* _WORK ITEM_: Pictures excluded, reproduce exactly the lines below from the one with "Structural biologist: It is predicted to be strongly" through the one with "Biochemist: How do L55F", both included.
================
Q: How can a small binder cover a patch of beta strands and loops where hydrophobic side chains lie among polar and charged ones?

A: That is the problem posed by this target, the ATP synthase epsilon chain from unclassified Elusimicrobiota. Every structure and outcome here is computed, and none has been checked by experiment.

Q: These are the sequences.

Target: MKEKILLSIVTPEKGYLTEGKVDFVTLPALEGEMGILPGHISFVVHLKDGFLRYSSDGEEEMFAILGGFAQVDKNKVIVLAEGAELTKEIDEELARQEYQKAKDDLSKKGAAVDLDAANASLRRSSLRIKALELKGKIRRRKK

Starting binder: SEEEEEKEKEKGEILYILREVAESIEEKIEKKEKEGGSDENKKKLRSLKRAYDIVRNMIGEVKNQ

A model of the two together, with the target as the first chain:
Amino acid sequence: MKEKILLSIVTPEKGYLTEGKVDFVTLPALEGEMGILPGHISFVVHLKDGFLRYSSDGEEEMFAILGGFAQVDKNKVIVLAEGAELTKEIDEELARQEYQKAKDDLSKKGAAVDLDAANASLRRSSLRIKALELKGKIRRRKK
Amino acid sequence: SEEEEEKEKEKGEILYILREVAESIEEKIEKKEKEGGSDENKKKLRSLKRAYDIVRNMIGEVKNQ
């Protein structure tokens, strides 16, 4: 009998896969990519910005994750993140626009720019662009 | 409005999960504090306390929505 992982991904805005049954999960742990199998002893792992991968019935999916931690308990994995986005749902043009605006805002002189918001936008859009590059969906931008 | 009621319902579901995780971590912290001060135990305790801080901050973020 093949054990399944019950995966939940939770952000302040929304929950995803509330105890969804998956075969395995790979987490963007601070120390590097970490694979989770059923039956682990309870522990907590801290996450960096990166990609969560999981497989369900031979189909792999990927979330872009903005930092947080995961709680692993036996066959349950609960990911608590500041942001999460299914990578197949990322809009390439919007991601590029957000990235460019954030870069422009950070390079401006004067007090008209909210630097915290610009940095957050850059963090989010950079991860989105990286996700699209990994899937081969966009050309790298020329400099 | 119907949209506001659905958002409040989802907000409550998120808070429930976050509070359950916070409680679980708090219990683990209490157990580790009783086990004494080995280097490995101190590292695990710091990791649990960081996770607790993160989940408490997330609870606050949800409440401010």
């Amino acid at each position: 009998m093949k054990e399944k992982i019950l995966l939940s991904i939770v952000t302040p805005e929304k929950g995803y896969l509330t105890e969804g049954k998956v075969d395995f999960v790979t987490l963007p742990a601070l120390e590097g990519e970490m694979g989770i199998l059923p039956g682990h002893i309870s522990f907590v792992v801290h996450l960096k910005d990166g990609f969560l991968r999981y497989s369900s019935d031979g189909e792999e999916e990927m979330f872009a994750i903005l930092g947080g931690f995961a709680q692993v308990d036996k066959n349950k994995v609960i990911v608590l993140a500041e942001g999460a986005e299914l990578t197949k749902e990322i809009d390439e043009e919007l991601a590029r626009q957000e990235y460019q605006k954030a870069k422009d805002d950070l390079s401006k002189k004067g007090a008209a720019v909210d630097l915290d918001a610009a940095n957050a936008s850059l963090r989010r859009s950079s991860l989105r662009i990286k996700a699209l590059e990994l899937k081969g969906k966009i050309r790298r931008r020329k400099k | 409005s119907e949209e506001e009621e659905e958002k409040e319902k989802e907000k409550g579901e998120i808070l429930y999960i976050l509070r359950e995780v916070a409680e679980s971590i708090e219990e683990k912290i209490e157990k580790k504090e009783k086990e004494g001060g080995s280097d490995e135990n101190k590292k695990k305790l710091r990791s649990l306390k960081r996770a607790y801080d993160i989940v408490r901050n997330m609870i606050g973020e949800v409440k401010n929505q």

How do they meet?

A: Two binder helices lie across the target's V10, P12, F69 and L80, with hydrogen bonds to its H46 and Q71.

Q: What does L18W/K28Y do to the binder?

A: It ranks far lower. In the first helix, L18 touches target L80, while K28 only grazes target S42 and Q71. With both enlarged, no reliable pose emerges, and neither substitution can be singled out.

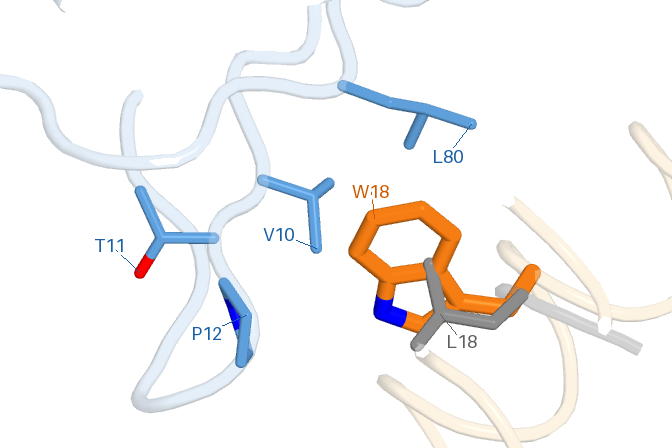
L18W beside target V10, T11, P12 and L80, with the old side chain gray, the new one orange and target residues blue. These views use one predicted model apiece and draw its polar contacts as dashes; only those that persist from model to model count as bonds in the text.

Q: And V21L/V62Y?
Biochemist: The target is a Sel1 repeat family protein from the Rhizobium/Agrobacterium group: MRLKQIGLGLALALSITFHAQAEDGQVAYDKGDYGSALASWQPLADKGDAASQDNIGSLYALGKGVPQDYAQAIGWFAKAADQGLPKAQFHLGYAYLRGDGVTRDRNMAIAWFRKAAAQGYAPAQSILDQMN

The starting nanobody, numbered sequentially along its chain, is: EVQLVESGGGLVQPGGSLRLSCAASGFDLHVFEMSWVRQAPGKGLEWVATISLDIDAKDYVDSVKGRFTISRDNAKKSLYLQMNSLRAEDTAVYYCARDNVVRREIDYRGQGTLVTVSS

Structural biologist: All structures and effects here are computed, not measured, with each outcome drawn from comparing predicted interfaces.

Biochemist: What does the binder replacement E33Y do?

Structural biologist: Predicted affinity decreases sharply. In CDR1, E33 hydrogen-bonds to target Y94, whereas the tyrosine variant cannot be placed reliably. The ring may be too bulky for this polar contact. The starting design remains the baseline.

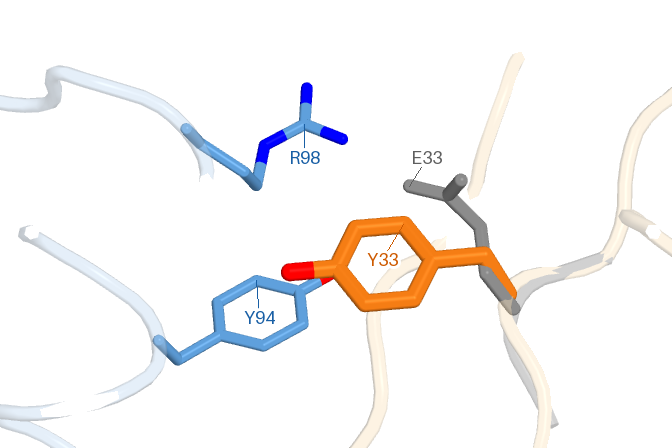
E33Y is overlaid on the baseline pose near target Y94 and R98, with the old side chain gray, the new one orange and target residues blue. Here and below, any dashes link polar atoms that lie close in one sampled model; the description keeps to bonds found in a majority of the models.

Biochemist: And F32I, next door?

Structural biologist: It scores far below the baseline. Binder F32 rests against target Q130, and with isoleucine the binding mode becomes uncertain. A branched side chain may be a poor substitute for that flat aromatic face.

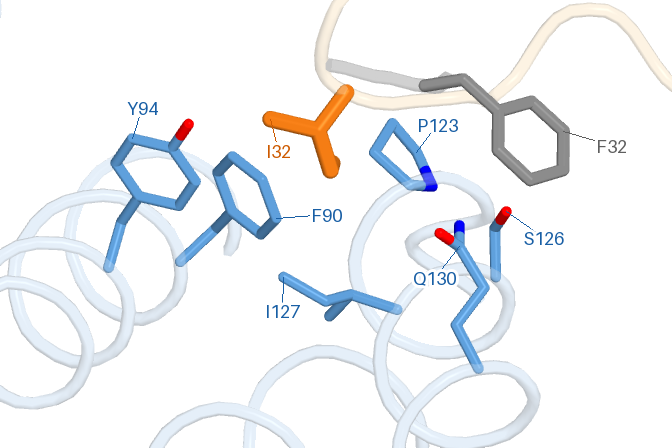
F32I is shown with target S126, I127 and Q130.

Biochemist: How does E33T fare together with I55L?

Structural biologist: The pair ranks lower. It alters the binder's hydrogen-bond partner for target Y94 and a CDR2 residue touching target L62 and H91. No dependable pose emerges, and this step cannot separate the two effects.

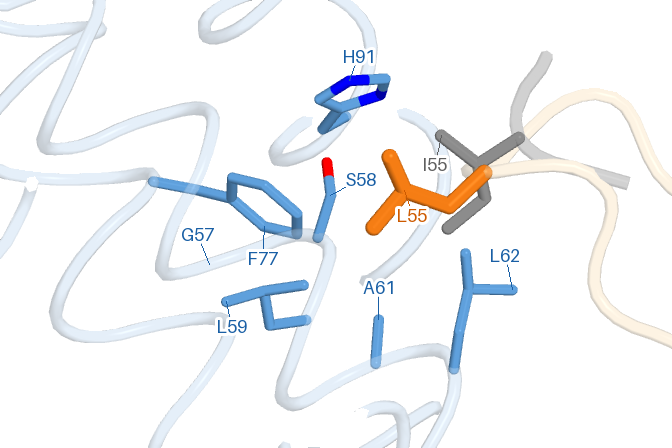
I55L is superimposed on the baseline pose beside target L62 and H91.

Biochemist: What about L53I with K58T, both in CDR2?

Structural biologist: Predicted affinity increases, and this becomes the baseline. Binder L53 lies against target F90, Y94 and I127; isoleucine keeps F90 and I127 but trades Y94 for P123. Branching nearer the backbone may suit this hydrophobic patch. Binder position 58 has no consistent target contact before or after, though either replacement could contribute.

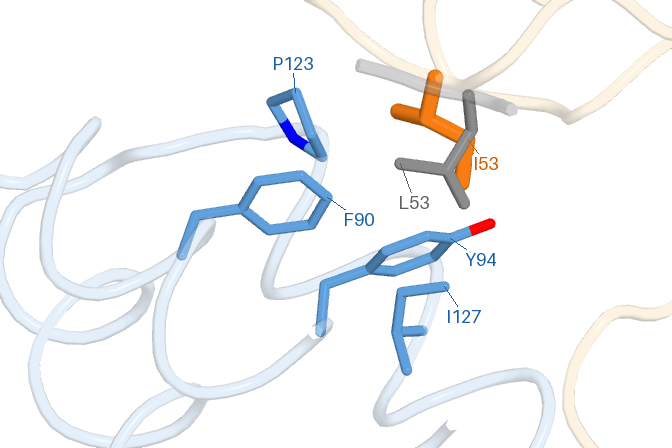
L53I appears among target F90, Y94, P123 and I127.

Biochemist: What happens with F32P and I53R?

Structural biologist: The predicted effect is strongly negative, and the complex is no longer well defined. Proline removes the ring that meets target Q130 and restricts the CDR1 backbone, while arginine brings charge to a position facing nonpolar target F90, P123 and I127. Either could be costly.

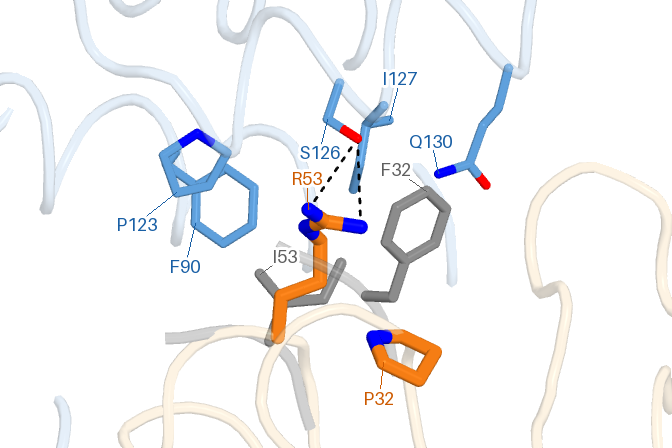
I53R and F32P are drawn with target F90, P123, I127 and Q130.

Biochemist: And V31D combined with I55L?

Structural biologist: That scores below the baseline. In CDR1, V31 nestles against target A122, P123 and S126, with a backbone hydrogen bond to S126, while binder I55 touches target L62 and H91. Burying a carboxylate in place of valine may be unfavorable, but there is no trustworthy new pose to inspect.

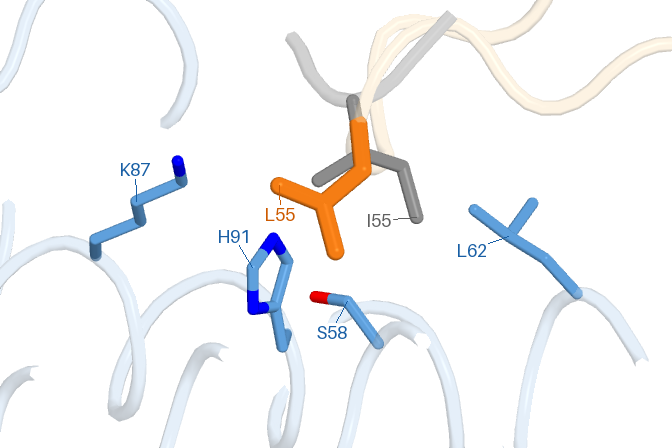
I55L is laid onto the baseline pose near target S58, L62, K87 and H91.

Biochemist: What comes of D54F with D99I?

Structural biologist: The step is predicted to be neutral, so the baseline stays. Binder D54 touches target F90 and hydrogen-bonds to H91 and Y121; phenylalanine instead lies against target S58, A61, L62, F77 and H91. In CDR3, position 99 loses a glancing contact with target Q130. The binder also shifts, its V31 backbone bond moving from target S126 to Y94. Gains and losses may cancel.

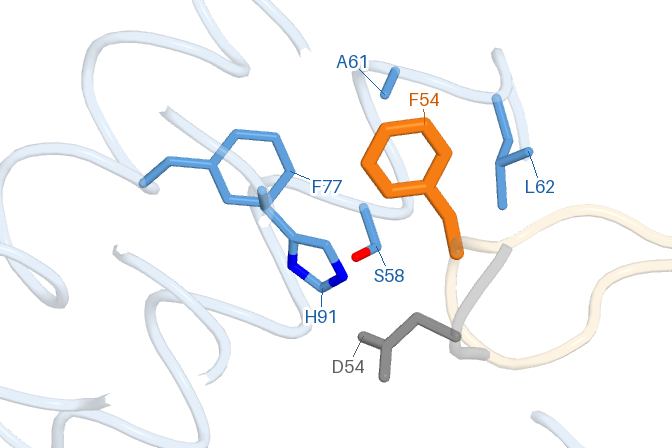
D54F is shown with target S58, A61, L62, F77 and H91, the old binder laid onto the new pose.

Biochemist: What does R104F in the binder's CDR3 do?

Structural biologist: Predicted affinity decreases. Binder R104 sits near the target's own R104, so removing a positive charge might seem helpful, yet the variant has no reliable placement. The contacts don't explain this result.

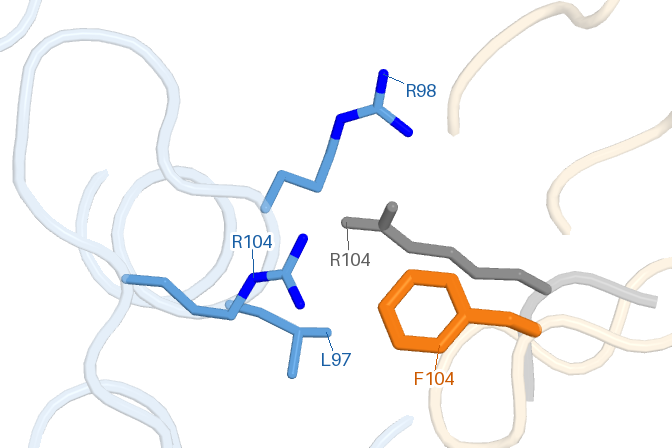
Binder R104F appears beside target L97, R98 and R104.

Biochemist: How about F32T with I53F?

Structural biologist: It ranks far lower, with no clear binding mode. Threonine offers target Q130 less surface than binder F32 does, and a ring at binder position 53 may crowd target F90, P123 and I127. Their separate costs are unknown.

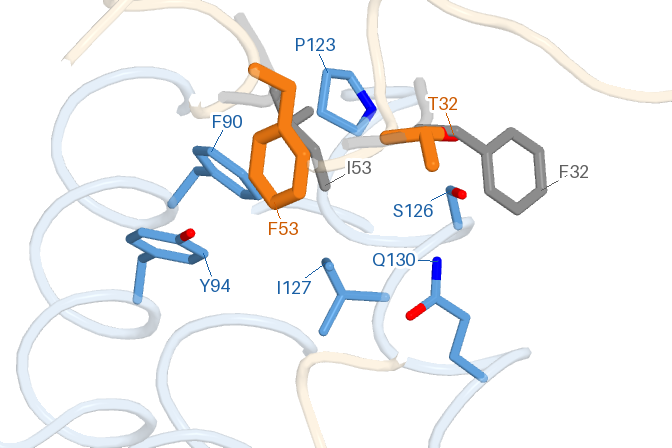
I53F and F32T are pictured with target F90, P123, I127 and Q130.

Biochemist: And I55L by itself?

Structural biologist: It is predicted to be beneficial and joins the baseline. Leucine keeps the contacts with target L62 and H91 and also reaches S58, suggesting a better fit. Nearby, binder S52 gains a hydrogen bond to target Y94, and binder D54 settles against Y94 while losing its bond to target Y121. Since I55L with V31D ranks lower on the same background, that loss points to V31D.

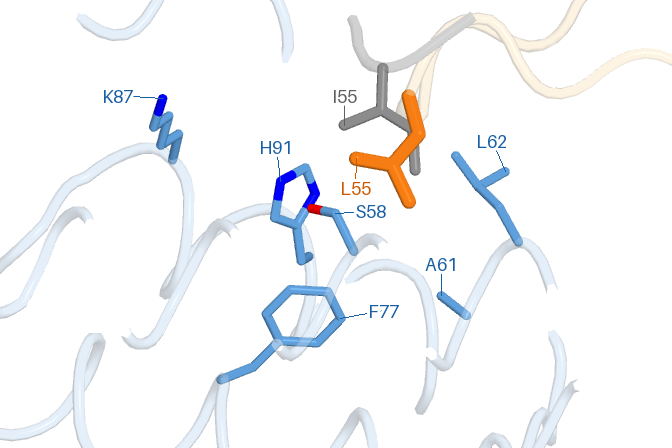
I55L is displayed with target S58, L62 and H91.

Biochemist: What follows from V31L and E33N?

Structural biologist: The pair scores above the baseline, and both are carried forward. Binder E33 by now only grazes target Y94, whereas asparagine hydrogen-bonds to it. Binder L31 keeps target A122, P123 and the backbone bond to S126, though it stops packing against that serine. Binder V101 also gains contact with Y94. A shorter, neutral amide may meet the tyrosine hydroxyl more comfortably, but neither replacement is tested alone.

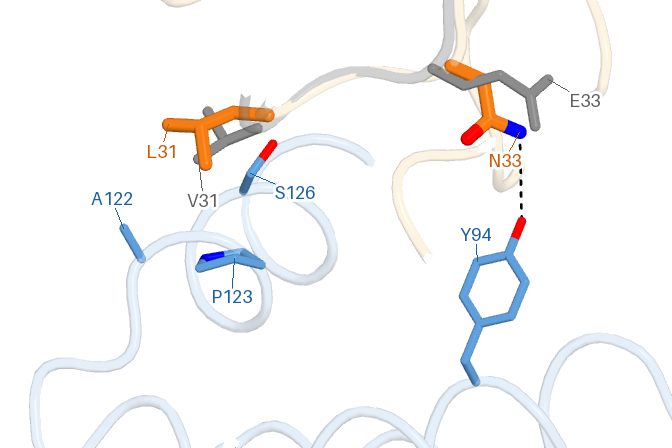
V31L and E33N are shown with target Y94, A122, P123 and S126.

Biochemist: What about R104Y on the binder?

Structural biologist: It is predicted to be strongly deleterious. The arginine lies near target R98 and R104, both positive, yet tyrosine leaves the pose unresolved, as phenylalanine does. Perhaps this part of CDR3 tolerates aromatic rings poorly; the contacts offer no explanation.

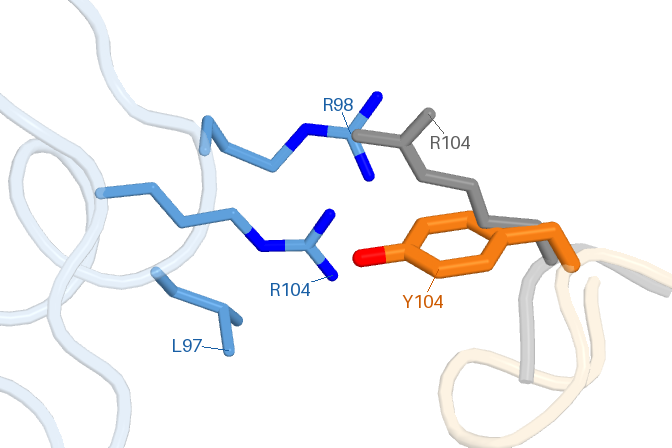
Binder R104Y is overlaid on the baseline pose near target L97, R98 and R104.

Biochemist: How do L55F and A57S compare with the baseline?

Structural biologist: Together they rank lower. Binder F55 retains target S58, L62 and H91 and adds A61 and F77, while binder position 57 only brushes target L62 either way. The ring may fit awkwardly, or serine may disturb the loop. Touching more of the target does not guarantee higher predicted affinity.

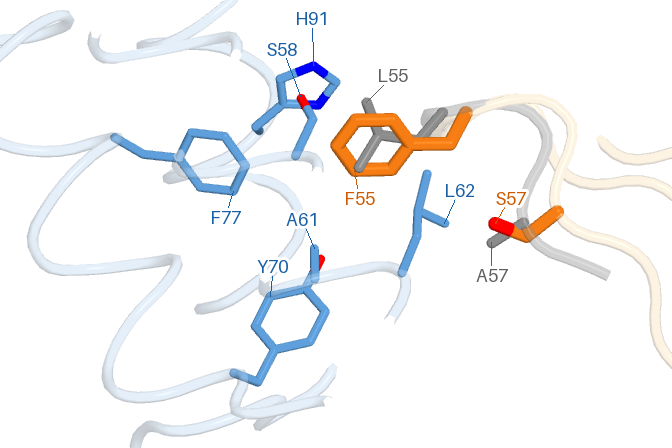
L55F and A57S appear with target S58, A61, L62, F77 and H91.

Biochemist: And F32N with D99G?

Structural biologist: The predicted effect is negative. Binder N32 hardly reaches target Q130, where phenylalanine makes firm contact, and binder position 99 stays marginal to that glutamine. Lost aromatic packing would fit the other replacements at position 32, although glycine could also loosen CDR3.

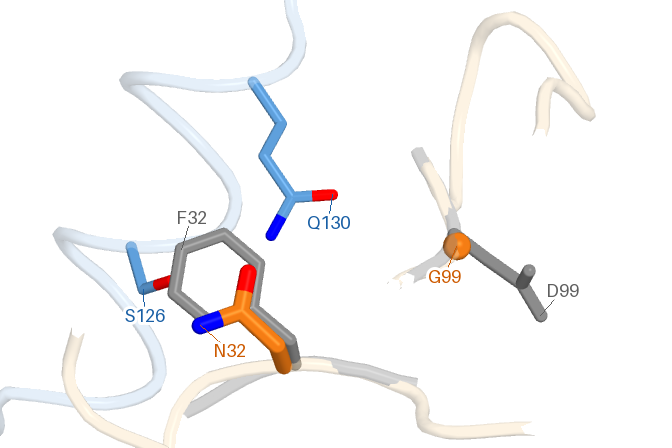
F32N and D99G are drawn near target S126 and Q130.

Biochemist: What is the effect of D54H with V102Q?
================
* _RESPONSE TO THE EXERCISE_:
Structural biologist: It is predicted to be strongly deleterious. The arginine lies near target R98 and R104, both positive, yet tyrosine leaves the pose unresolved, as phenylalanine does. Perhaps this part of CDR3 tolerates aromatic rings poorly; the contacts offer no explanation.

Binder R104Y is overlaid on the baseline pose near target L97, R98 and R104.

Biochemist: How do L55F and A57S compare with the baseline?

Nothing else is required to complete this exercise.